» Try it
Say how many lines in the records contain "mutant". The reply must consist of the number alone.
—————
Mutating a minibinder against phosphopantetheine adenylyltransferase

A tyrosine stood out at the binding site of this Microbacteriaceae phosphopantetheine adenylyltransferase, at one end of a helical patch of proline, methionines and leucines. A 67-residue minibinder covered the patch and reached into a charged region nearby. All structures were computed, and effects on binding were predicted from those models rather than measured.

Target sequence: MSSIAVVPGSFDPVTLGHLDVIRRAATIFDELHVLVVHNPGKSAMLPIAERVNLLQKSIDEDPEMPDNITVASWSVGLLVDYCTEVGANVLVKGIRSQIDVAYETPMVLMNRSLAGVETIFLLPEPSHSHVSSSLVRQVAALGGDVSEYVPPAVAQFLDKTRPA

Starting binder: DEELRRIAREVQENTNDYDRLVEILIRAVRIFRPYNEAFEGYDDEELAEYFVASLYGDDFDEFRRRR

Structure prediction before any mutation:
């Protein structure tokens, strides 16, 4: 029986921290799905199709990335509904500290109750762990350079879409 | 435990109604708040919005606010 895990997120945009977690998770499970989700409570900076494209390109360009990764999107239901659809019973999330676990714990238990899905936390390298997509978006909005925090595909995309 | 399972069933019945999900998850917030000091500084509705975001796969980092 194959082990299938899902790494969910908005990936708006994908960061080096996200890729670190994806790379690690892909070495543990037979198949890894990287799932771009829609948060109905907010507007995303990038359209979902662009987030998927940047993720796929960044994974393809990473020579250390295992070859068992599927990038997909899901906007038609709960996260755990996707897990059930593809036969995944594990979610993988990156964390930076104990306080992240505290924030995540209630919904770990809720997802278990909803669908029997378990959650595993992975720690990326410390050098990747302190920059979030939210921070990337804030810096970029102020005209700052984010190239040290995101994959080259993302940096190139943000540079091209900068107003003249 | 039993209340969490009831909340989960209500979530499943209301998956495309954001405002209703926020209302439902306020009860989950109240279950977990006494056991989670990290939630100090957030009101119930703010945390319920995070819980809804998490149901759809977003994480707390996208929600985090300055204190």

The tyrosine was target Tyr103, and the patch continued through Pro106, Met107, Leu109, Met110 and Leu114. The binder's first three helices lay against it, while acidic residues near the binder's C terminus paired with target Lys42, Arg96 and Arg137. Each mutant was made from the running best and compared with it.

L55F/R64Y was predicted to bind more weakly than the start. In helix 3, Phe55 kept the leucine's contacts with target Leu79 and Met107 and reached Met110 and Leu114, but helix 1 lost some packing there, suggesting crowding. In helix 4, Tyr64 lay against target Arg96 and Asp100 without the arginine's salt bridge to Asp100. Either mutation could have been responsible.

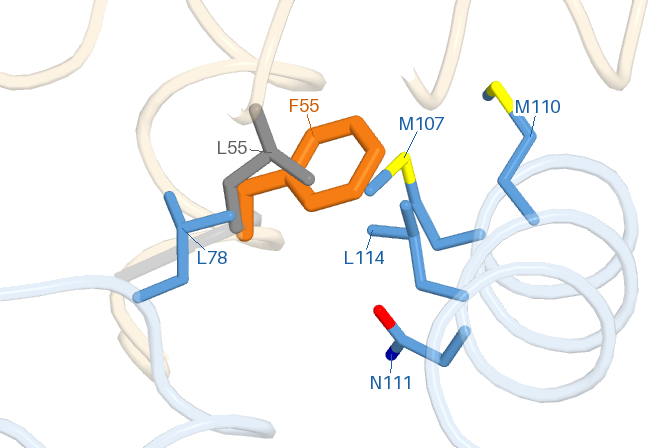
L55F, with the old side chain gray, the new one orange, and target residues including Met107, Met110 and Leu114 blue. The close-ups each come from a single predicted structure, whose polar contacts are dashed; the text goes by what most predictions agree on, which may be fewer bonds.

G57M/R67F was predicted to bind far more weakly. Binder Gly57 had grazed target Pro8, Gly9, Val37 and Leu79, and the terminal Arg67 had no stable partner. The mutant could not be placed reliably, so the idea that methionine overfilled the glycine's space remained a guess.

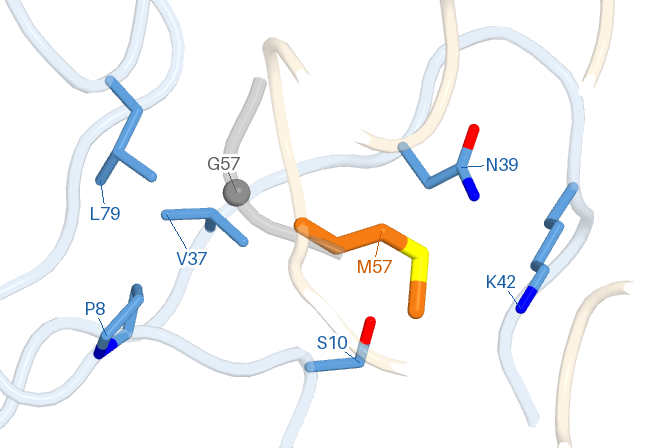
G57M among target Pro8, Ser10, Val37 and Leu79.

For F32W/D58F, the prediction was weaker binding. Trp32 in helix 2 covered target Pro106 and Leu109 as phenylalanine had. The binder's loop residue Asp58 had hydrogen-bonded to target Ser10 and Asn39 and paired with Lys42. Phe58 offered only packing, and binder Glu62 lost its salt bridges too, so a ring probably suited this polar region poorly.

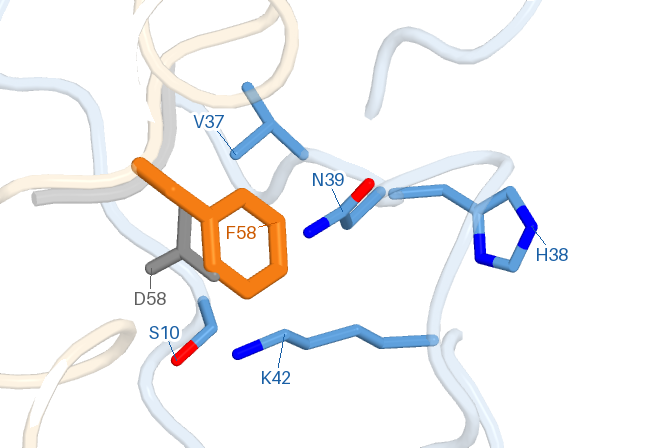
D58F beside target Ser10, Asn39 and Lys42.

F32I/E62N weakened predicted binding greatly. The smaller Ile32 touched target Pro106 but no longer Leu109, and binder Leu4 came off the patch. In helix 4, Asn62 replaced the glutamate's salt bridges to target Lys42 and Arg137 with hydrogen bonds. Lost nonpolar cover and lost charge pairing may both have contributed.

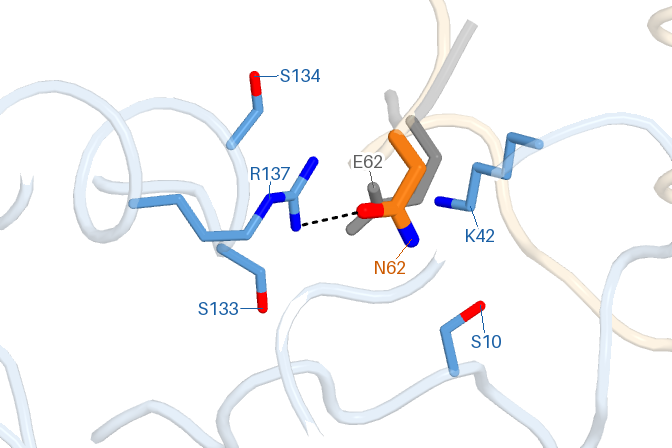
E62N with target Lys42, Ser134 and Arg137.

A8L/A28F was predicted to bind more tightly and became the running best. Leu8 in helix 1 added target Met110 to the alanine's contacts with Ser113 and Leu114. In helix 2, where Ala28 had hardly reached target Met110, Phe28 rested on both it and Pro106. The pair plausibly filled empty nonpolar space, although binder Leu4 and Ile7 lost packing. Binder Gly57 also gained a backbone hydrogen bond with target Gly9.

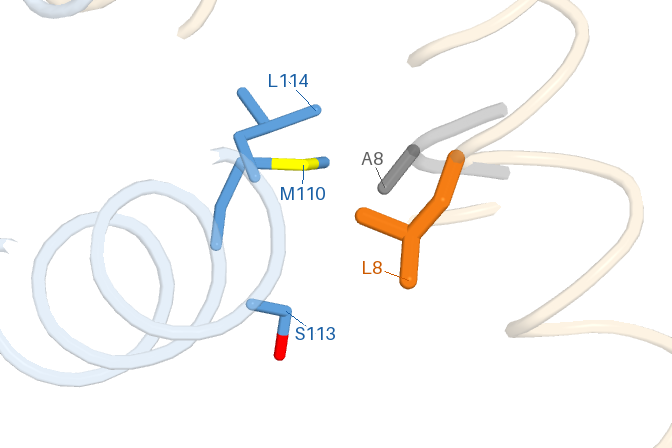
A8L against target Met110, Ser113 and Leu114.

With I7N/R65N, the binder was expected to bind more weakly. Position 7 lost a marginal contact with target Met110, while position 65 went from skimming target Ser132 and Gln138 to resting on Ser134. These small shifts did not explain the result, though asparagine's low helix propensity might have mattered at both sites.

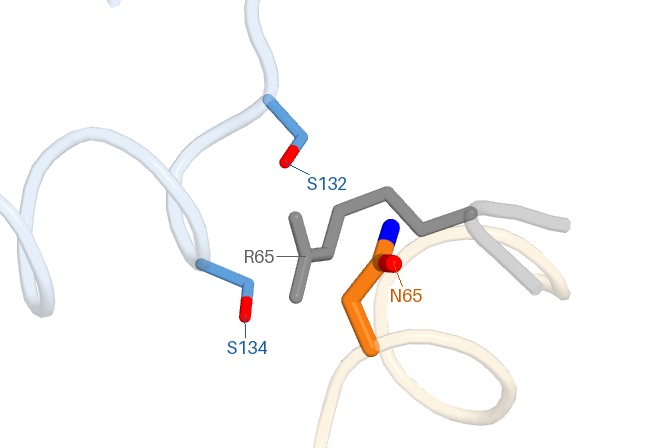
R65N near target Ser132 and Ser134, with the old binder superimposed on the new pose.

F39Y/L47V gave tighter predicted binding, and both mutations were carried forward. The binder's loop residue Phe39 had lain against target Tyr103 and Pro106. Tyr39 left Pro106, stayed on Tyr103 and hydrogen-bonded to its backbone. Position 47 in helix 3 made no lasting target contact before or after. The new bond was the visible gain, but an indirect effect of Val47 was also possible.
—————
» Solution for this problem
2